US National Academy of Sciences re-confirms that humans are responsible for climate change

There really isn’t anything new here. Just the fact that, despite what deniers and the media have been saying, the consensus that human greenhouse gas emissions are causing the climate to warm is getting stronger all the time.

However there is a great summary of why we know that it is our GHG emissions, and not something else that is warming the climate.

Global warming can be attributed to human activities. Many lines of evidence support the conclusion that most of the observed warming since the start of the 20th century, and especially the last several decades, can be attributed to human activities, including the following:

  1. Earth’s surface temperature has clearly risen over the past 100 years, at the same time that human activities have resulted in a sharp increase in CO2 and other GHGs.
  2. Both the basic physics of the greenhouse effect and more details calculations dictate that increases in atmospheric GHGs should lead to warming of the earth’s surface and lower atmosphere.
  3. The vertical pattern of observed warming –with warming in the bottommost layer of the atmosphere and cooling immediately above- is consistent with warming cased by GHG increases and inconsistent with other possible causes (see bellow).
  4. Detailed simulations with sate-of-the-art computer-based models of the climate system are only able to reproduce the observed warming trend and patterns when human-induced GHG emissions are included,

In addition, other possible causes of the observed warming have been rigorously evaluated:

  1. As described above, the climate system varies naturally on a wide range of timescales, but a rigorous statistical evaluation of observed trends, supported by analysis with climate models, indicates that the observed warming, especially the warming since the late 1970s, cannot be attributed to natural variations.
  2. Satellite measurements conclusively show that solar output has not increased over the past 30 years, so an increase in energy from the sun cannot be responsible for recent warming.
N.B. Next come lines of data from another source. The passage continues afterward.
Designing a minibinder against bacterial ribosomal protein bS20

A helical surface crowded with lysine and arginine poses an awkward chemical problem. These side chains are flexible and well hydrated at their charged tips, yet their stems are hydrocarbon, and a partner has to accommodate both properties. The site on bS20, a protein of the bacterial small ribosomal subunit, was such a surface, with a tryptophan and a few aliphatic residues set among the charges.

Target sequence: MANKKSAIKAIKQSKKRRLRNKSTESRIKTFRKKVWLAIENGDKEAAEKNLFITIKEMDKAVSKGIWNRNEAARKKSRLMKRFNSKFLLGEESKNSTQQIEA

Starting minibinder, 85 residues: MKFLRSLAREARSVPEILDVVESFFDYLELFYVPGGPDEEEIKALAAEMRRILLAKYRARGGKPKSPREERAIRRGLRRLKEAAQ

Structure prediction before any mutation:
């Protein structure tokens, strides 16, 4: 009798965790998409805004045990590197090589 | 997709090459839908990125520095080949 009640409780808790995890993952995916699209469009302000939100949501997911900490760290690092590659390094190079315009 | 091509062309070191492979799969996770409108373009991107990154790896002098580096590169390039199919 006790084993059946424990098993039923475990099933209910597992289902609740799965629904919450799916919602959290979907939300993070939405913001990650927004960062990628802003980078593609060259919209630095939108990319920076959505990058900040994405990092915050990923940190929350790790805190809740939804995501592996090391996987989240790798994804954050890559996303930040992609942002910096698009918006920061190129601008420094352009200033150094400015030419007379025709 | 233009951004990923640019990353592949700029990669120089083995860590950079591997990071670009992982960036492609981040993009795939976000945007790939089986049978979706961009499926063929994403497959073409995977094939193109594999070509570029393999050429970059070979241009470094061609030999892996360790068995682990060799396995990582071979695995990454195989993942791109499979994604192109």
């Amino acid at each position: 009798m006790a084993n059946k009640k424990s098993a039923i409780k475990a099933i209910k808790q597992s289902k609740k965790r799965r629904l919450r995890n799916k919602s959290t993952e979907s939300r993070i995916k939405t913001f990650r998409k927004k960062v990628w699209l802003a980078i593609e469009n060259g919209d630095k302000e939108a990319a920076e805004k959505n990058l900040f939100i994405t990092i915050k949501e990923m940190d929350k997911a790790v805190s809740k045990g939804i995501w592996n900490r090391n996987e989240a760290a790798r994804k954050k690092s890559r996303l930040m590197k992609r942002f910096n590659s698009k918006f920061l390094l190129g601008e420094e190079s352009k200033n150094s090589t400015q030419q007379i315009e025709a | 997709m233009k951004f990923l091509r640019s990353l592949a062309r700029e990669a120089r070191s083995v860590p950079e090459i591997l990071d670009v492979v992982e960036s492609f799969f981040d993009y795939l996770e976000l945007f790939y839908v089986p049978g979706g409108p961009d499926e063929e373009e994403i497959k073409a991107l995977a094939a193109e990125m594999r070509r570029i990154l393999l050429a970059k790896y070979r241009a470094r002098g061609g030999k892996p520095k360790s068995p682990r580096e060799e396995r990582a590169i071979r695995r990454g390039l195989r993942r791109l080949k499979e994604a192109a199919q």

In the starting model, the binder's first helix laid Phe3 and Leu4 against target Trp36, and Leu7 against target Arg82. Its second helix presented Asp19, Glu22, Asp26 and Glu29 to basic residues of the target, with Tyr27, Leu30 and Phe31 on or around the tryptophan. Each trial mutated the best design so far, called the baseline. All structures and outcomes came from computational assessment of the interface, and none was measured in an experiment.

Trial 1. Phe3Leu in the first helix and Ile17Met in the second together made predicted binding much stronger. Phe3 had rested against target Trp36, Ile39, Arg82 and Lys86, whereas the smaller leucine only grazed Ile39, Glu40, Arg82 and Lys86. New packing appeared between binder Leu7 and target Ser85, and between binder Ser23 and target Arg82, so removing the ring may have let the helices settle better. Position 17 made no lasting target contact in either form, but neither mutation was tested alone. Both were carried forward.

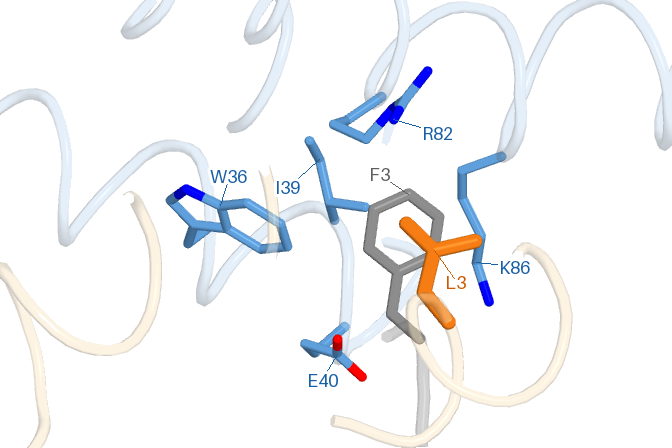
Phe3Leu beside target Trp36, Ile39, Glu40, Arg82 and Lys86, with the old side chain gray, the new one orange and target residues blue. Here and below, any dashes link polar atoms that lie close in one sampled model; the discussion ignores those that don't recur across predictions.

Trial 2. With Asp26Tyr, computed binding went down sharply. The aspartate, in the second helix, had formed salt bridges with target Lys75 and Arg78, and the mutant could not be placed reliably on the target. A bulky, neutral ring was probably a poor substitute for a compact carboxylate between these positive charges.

There is evidence that some of the warming observed during the first few decades of the 20th century may have been caused by a slight uptick in solar output, although this conclusion is much less certain.
  3. Direct measurements likewise show that the number of cosmic rays, which some scientists have posited might influence cloud formation and hence climate, have neither declined nor increased during the last 30 years. Moreover, a plausible mechanism by which cosmic rays might influence climate has not yet been demonstrated.

Based on these and other lines of evidence, the Panel on Advancing the Science of Climate Change –along with an overwhelming majority of climate scientists (Rosenberg et al., 2010)- conclude that much of the observed warming since the start of the 20th century, and most of the warming over the last several decades, can be attributed to human activities.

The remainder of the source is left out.